Qualquer cidadão sabe, na prática, o que é o déficit primário que domina o debate político, envolvendo os possíveis resultados da reforma tributária e as projeções de investimentos e gastos orçamentários. O déficit primário, no jargão econômico, é a definição da diferença entre a despesa e a receita, retirados os juros da gigantesca dívida pública brasileira. O déficit é como uma extensão do cheque especial do governo, que não paga a dívida do ano anterior, e entra num novo ano projetando uma dívida menor, na melhor das hipóteses. Para mudar o discurso e buscar a transformação do ciclo de endividamento, o ministro Fernando Haddad trouxe ao novo governo Lula a proposta de substituição do teto de gastos por um arcabouço fiscal que seria sustentado pela elevação de receitas, a tal ponto que garantiria, já em 2024, o déficit zero – ou seja, o equilíbrio entre arrecadação e despesa, fazendo com que o governo federal nem precisasse de cheque especial.

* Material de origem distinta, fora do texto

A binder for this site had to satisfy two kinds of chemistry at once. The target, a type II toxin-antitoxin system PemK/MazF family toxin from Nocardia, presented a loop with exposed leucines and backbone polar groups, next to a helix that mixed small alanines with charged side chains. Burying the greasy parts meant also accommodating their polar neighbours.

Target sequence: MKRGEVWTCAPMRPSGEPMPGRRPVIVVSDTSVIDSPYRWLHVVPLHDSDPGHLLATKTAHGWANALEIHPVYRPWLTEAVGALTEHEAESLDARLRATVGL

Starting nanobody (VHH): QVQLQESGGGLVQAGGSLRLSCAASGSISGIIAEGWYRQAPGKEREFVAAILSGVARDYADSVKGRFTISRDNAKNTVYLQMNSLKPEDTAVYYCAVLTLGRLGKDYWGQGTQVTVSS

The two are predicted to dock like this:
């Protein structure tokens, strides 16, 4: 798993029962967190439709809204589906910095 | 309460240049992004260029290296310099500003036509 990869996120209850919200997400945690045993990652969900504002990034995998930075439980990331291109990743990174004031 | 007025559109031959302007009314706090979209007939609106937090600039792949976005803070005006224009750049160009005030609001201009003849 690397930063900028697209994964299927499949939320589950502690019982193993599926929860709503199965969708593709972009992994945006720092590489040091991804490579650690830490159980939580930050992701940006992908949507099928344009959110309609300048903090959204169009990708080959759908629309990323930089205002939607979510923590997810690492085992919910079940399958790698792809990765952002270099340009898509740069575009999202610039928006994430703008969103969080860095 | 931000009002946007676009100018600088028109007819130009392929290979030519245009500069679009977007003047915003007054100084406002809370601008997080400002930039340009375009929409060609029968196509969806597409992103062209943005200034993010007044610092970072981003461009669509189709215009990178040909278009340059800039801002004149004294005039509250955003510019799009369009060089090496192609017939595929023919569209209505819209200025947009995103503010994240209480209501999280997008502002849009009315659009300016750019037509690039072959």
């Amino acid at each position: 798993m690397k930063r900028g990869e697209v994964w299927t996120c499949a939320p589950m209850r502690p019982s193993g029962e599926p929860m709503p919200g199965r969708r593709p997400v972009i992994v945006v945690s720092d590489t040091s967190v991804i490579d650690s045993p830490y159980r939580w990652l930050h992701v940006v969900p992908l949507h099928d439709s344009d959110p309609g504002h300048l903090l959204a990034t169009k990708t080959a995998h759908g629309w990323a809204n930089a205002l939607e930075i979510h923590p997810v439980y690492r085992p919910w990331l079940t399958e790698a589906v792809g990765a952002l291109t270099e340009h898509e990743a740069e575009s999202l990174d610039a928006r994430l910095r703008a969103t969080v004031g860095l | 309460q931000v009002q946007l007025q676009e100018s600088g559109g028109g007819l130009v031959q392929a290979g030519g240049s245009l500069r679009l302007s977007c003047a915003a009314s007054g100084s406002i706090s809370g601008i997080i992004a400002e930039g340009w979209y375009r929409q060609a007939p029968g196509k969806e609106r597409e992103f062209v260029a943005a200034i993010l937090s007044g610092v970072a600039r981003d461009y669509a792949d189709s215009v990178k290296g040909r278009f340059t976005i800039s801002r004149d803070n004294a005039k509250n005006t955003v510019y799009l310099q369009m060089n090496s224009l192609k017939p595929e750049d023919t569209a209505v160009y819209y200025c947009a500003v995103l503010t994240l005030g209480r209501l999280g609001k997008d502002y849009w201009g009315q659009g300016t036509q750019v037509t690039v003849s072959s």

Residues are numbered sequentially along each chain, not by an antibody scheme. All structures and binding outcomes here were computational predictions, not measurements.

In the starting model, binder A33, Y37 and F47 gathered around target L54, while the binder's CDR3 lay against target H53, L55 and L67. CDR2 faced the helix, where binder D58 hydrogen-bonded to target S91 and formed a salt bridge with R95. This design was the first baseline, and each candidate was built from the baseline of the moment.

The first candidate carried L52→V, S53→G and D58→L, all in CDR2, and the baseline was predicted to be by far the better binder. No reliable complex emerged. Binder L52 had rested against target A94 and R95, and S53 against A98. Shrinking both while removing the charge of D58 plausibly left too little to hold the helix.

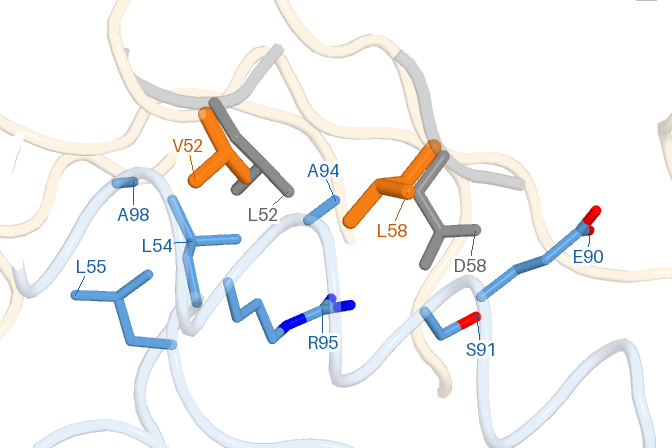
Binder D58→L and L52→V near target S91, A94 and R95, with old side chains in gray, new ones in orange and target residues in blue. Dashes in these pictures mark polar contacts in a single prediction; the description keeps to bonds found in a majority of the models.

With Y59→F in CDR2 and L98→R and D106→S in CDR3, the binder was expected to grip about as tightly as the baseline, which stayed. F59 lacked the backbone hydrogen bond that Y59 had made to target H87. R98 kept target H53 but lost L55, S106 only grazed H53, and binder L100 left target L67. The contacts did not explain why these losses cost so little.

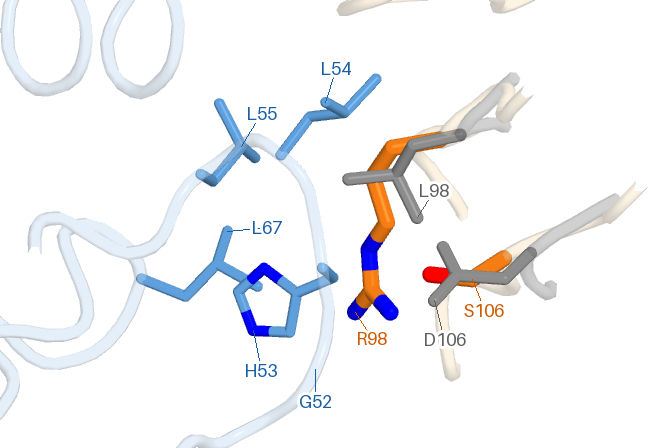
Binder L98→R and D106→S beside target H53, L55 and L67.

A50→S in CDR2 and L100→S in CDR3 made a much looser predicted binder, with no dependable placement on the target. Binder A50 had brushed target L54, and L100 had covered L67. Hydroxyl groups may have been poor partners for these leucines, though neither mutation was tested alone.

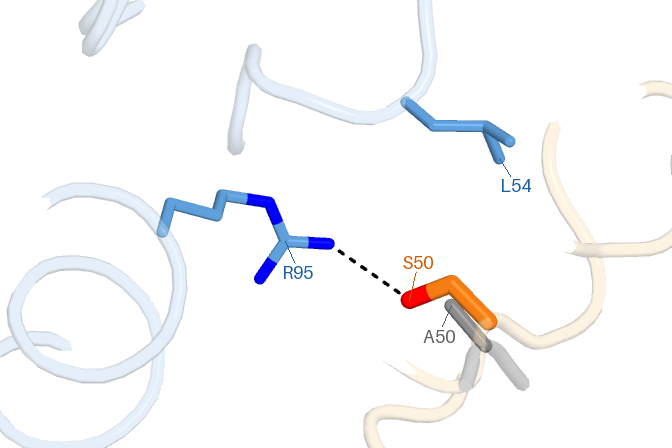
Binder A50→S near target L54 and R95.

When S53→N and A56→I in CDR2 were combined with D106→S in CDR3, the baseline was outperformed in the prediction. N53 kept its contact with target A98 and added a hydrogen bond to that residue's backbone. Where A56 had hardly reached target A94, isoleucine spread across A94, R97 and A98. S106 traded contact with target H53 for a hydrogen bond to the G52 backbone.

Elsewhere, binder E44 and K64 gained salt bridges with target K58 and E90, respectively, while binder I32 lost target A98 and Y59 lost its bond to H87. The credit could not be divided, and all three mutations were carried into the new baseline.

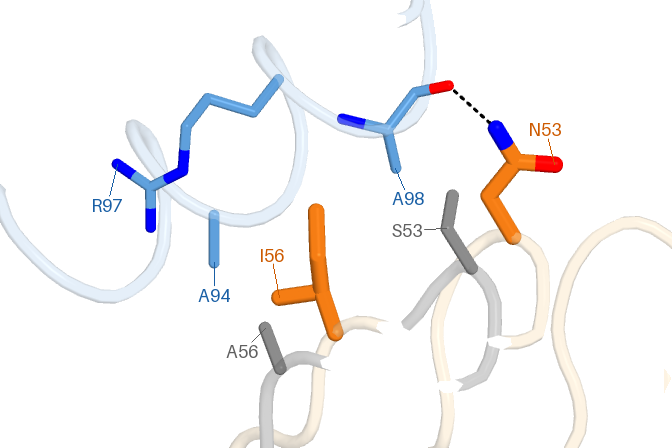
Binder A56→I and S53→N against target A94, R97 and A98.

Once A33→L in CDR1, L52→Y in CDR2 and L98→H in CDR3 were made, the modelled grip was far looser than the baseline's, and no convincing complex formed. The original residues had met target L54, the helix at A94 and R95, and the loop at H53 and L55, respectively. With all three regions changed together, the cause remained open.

De janeiro a setembro, o déficit primário nacional foi de quase R$ 97 bilhões, num rombo ainda mais notável ao se comparar com o superávit alcançado no mesmo período no ano passado, onde as contas estavam positivas em R$ 126 bilhões – isto é, em relação a 2022, a diferença é de R$ 223 bilhões. Na lente das esferas governamentais, o governo federal apresentou déficit de R$ 117 bilhões nos primeiros nove meses de 2023. Enquanto isso, estados e municípios conseguiram um saldo superavitário de R$ 22,5 bilhões, e as empresas estatais também ficaram no vermelho em pouco mais de R$ 2 bilhões. Se dependesse apenas do governo Lula, portanto, a situação estaria pior.
Vale recordar que, em dezembro do ano passado, após a vitória eleitoral, o então futuro governo federal recebeu do Congresso o equivalente a um aumento do cheque especial, sendo autorizado a gastar quase R$ 169 bi a mais, fora do orçamento previsto para este ano. Foi a PEC da transição, considerada crucial para a continuidade de programas sociais e o cumprimento de compromissos de campanha, no início do mandato. O resultado deficitário das contas nos primeiros nove meses do ano não é surpresa, uma vez que já se partiu da premissa do endividamento. Mas sua confirmação revela o grau de dificuldade para a equipe econômica manter o plano de zerar o déficit em 2024, especialmente depois de o presidente da República demonstrar dúvida quanto à viabilidade da proposta. O déficit do ano que vem, perante a realidade da economia – e da deseconomia do Planalto – não tem como ser sonhado como nulo.
Com aplicação do realismo e a conquista de considerável redução do déficit no ano que vem, se tomado o rombo de 2023, a perspectiva de 0,5% do Produto Interno Bruto (PIB) representaria um buraco, ainda assim, de mais R$ 50 bi em 2024. Como os governos tendem a gastar mais na segunda metade dos mandatos, é difícil acreditar que o país entre no rumo do equilíbrio fiscal tão cedo.